Find all the lines in the entries below that hold the word "MRKSRFIQNGINYAPLLPPKGCQNIYPYLTPEKTTSILKTSTYQYVAFSDGLKRMFTNGDGSNEYSTSGIFSPDNVSYMNLFINAMLQPPFLYSVREGVLTLTSSDIPPAGTPIILQFVIIHQE" and copy them.

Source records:
Content starts

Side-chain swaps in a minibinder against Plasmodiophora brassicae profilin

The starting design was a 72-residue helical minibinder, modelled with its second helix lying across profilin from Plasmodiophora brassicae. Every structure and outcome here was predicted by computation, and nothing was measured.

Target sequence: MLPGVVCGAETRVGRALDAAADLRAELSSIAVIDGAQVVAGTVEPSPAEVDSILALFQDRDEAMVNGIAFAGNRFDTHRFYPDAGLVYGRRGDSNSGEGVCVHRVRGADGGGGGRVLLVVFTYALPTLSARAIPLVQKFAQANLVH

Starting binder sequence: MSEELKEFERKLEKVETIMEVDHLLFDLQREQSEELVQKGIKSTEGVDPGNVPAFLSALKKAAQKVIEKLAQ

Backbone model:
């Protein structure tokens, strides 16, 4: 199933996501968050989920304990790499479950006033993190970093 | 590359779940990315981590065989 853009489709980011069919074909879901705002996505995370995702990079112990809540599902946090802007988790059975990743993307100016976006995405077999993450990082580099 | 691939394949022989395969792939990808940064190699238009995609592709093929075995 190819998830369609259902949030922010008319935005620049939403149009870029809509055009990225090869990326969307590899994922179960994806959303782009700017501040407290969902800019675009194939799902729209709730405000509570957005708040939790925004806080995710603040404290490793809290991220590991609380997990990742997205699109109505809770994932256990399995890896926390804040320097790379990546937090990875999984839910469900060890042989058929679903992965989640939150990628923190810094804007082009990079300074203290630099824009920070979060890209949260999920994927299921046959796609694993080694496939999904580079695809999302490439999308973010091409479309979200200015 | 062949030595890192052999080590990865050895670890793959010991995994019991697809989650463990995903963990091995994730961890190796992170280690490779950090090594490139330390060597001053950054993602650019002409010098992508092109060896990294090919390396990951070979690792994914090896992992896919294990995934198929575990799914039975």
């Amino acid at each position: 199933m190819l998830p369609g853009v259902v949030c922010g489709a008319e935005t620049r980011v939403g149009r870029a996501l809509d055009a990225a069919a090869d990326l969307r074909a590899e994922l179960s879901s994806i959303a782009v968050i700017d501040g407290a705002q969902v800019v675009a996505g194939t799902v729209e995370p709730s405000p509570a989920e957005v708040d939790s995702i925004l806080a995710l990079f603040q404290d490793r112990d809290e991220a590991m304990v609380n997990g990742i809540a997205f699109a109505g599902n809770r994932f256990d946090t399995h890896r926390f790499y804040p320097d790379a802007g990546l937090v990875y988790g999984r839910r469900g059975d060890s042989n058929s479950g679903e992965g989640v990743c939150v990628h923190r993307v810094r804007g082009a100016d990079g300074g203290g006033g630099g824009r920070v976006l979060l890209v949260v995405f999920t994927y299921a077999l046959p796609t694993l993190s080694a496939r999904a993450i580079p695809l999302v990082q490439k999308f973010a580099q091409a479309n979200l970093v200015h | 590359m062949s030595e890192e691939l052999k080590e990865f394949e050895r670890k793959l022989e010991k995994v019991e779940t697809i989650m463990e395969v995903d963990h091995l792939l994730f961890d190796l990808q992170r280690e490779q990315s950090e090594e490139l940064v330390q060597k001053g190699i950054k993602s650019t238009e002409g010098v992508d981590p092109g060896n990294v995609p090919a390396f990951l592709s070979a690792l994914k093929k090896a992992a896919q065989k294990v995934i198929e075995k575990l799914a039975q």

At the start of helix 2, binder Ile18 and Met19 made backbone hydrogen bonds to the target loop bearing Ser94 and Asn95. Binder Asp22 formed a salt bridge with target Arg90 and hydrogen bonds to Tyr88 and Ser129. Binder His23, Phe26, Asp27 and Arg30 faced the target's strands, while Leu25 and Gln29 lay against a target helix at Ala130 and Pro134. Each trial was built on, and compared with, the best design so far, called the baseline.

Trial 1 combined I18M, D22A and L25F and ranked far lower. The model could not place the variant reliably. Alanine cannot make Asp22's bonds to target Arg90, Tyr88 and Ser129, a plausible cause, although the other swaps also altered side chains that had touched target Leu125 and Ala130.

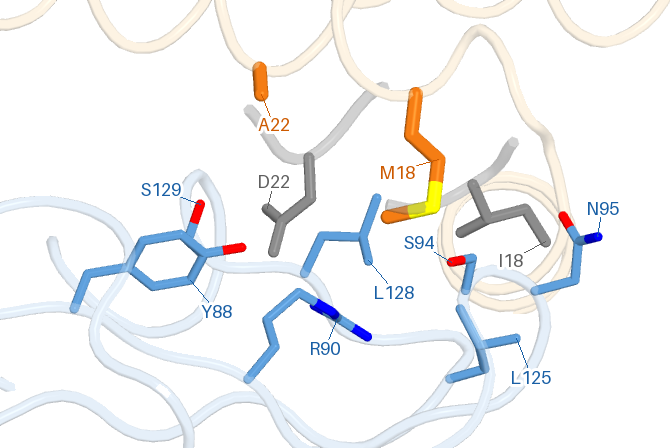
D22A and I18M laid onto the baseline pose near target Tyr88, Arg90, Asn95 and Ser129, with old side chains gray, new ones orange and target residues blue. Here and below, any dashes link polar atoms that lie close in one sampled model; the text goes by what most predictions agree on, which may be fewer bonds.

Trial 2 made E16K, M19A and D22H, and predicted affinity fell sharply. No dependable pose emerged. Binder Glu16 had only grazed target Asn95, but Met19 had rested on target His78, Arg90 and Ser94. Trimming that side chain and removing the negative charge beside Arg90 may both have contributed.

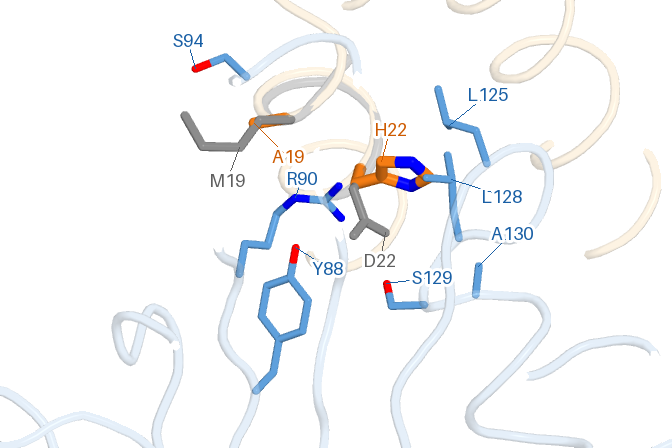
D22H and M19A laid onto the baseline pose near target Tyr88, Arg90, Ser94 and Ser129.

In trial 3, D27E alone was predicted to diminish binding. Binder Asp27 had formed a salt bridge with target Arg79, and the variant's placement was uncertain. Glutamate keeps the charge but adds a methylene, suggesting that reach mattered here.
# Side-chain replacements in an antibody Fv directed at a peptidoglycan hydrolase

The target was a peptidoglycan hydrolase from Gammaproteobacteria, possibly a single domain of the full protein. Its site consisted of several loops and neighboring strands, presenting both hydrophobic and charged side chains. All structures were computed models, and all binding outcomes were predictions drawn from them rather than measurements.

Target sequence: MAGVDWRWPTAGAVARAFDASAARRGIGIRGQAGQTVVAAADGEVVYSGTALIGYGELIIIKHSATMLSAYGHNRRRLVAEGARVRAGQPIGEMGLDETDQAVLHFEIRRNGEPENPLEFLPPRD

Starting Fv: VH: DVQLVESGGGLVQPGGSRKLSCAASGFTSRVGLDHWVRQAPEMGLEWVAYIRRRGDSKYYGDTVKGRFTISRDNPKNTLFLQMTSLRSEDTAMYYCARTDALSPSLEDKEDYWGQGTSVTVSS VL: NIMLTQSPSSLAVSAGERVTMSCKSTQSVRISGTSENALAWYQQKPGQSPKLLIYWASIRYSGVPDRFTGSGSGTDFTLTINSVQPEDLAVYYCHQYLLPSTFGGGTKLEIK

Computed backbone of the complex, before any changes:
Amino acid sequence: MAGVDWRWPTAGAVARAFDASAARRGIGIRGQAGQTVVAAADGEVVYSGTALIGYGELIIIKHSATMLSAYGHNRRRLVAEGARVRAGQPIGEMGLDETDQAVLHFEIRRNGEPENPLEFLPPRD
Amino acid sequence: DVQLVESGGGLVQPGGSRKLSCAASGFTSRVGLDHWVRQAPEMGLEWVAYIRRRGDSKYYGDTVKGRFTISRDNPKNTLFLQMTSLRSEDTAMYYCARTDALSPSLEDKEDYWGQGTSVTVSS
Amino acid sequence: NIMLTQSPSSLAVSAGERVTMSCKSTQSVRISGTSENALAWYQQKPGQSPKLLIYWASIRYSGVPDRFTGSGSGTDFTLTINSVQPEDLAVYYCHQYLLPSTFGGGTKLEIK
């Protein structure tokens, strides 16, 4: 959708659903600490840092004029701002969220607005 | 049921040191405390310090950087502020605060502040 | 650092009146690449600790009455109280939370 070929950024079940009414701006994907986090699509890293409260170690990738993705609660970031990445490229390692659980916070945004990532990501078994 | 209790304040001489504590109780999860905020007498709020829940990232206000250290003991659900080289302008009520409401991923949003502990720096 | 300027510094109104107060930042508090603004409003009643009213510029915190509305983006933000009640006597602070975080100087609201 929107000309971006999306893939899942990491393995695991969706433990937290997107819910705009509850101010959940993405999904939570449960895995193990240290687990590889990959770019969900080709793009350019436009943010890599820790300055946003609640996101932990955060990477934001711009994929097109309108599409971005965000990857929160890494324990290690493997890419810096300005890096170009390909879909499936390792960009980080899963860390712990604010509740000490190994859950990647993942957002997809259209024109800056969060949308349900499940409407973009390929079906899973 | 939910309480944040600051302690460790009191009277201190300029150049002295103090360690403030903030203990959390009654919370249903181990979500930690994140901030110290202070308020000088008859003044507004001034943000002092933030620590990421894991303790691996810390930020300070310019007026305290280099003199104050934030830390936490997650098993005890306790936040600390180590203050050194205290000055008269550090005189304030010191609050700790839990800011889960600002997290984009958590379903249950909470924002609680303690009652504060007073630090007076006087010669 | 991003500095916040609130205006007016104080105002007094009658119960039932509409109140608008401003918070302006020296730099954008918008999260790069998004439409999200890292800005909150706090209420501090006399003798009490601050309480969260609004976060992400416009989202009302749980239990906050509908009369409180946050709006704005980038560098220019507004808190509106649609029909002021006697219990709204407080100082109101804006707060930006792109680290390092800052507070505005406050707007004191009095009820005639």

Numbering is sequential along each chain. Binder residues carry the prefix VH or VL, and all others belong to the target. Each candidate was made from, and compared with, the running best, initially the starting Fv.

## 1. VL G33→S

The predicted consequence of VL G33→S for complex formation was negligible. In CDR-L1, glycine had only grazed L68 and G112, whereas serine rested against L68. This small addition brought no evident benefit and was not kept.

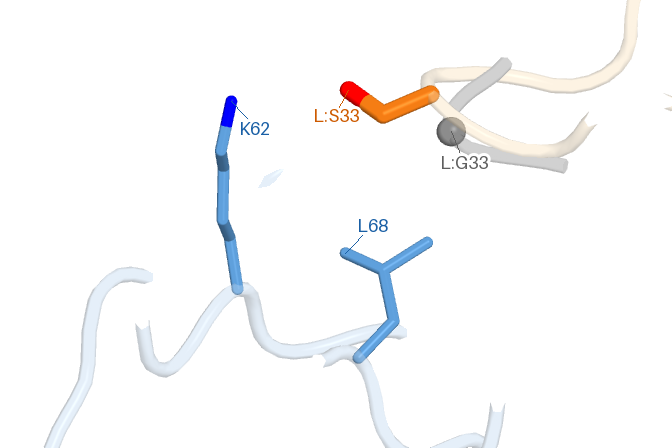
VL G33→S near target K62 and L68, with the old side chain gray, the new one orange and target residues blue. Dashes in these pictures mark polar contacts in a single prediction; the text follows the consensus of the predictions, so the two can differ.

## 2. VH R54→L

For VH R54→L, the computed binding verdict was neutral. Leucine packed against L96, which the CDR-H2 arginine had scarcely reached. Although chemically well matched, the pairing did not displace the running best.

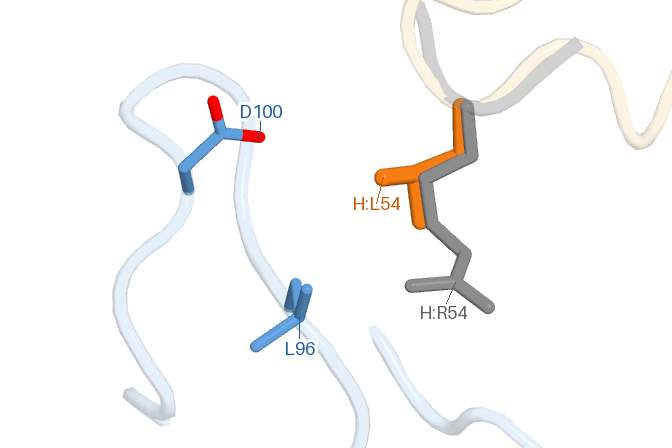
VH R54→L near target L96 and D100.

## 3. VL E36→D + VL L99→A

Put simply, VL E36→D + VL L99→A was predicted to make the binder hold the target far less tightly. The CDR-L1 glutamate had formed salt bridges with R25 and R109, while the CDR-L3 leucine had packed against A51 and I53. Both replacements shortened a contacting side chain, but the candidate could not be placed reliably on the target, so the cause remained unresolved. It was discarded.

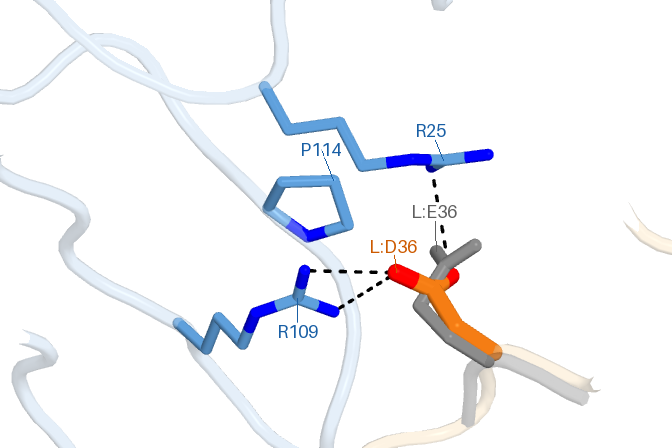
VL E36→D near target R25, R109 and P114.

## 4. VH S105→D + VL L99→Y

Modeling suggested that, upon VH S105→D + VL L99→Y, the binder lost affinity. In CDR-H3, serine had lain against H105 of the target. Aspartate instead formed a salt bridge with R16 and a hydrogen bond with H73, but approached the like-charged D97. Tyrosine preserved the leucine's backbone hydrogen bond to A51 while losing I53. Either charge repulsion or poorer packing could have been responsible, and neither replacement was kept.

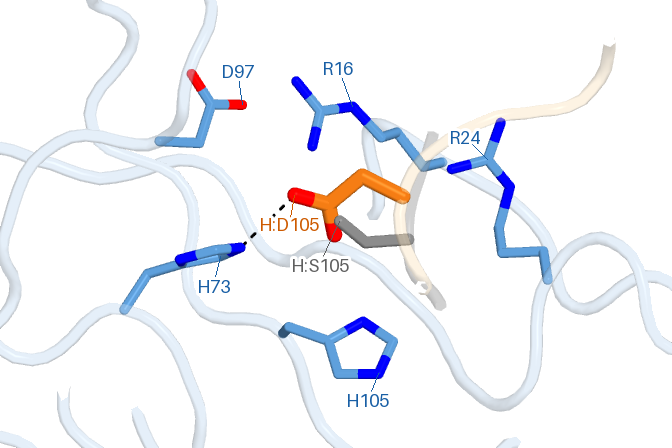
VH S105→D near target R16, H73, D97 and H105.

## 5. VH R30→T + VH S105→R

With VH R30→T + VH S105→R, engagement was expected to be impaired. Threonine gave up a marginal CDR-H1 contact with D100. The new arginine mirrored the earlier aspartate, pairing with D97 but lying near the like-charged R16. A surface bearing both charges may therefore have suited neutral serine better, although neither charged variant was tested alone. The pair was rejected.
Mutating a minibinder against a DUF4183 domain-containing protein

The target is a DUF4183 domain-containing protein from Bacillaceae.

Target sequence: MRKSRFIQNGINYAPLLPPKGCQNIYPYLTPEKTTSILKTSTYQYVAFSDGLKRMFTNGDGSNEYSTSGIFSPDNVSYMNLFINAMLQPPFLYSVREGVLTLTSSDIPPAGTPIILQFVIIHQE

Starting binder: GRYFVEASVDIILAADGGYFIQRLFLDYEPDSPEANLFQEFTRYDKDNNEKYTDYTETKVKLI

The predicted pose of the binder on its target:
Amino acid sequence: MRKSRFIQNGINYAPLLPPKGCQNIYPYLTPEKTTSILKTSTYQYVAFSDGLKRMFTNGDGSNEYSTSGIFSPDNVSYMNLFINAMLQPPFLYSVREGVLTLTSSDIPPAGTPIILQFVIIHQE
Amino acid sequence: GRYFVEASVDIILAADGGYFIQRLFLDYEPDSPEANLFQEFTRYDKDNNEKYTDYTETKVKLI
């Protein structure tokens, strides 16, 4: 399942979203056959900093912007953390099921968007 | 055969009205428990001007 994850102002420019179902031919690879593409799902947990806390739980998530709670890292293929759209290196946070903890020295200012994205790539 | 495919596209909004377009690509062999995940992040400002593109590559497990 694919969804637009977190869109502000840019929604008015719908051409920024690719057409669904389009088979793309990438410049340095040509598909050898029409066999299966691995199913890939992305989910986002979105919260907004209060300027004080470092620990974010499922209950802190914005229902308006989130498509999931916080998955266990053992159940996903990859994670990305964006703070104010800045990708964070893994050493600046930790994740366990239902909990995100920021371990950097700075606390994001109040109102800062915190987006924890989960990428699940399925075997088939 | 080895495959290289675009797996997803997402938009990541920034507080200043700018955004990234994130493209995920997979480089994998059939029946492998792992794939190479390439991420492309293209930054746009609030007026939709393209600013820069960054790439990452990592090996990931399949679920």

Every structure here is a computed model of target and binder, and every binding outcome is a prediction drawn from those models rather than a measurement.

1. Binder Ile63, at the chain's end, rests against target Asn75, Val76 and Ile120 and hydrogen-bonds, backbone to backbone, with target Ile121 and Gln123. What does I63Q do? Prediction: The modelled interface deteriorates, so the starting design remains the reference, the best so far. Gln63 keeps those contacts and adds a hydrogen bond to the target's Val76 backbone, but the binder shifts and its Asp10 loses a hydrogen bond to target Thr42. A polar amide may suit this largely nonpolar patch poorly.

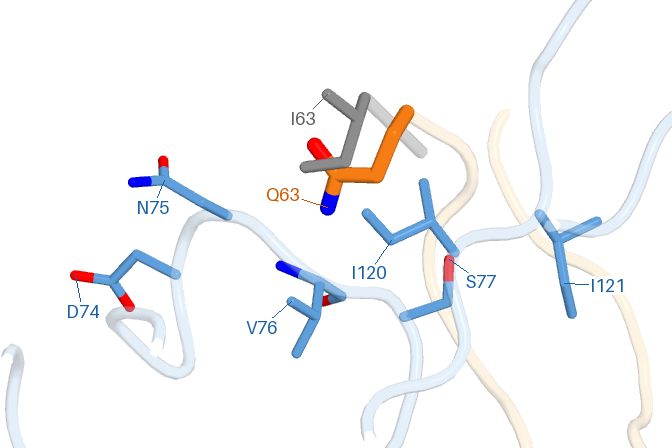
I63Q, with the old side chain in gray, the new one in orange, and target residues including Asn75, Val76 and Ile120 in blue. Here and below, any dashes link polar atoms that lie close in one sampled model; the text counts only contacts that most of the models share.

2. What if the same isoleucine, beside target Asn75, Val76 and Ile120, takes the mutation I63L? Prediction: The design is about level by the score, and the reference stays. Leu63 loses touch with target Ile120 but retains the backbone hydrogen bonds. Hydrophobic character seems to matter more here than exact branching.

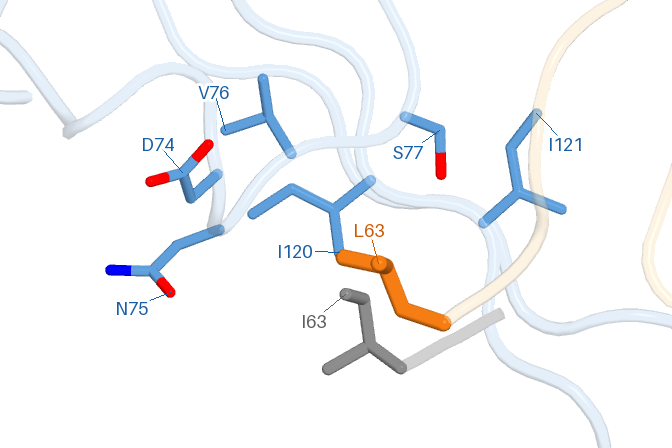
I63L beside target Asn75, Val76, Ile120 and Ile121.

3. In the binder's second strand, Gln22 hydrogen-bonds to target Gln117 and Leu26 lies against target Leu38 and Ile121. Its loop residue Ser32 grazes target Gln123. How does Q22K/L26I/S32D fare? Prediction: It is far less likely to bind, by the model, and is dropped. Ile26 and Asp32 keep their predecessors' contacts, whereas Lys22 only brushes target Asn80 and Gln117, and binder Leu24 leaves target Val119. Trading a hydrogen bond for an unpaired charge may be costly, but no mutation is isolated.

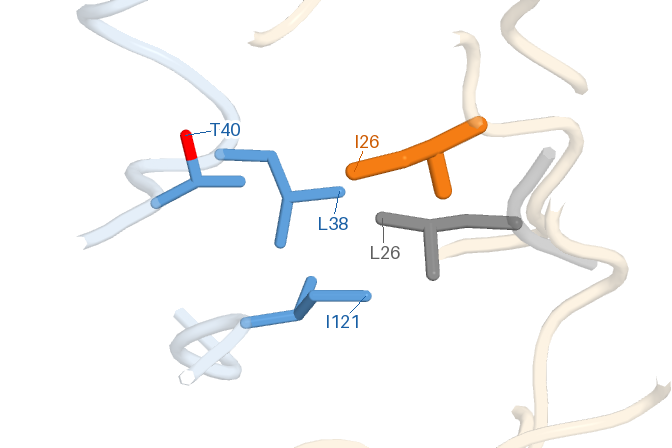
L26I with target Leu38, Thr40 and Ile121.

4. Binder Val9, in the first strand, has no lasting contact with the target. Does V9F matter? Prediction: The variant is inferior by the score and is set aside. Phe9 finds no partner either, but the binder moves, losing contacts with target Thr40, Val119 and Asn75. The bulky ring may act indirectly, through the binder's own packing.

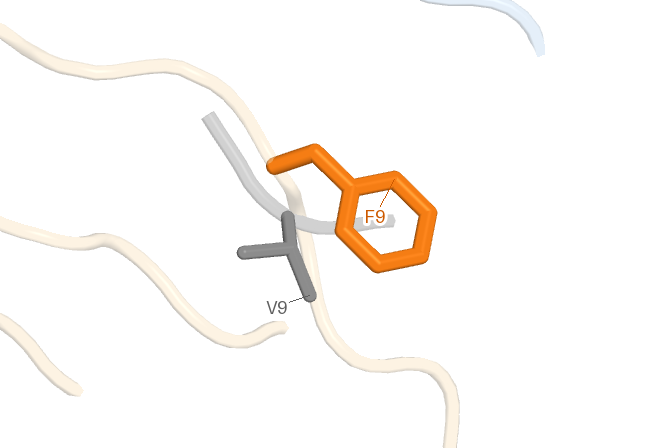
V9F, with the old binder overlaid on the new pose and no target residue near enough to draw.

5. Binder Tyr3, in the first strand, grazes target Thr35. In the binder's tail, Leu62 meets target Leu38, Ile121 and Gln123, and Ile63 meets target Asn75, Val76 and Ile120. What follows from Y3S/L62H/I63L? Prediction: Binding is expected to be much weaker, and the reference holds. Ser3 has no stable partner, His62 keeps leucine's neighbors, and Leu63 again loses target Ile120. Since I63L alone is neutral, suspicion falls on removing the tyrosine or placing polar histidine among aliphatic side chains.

Content ends

* _RESPONSE TO THIS TASK_:
Target sequence: MRKSRFIQNGINYAPLLPPKGCQNIYPYLTPEKTTSILKTSTYQYVAFSDGLKRMFTNGDGSNEYSTSGIFSPDNVSYMNLFINAMLQPPFLYSVREGVLTLTSSDIPPAGTPIILQFVIIHQE
Amino acid sequence: MRKSRFIQNGINYAPLLPPKGCQNIYPYLTPEKTTSILKTSTYQYVAFSDGLKRMFTNGDGSNEYSTSGIFSPDNVSYMNLFINAMLQPPFLYSVREGVLTLTSSDIPPAGTPIILQFVIIHQE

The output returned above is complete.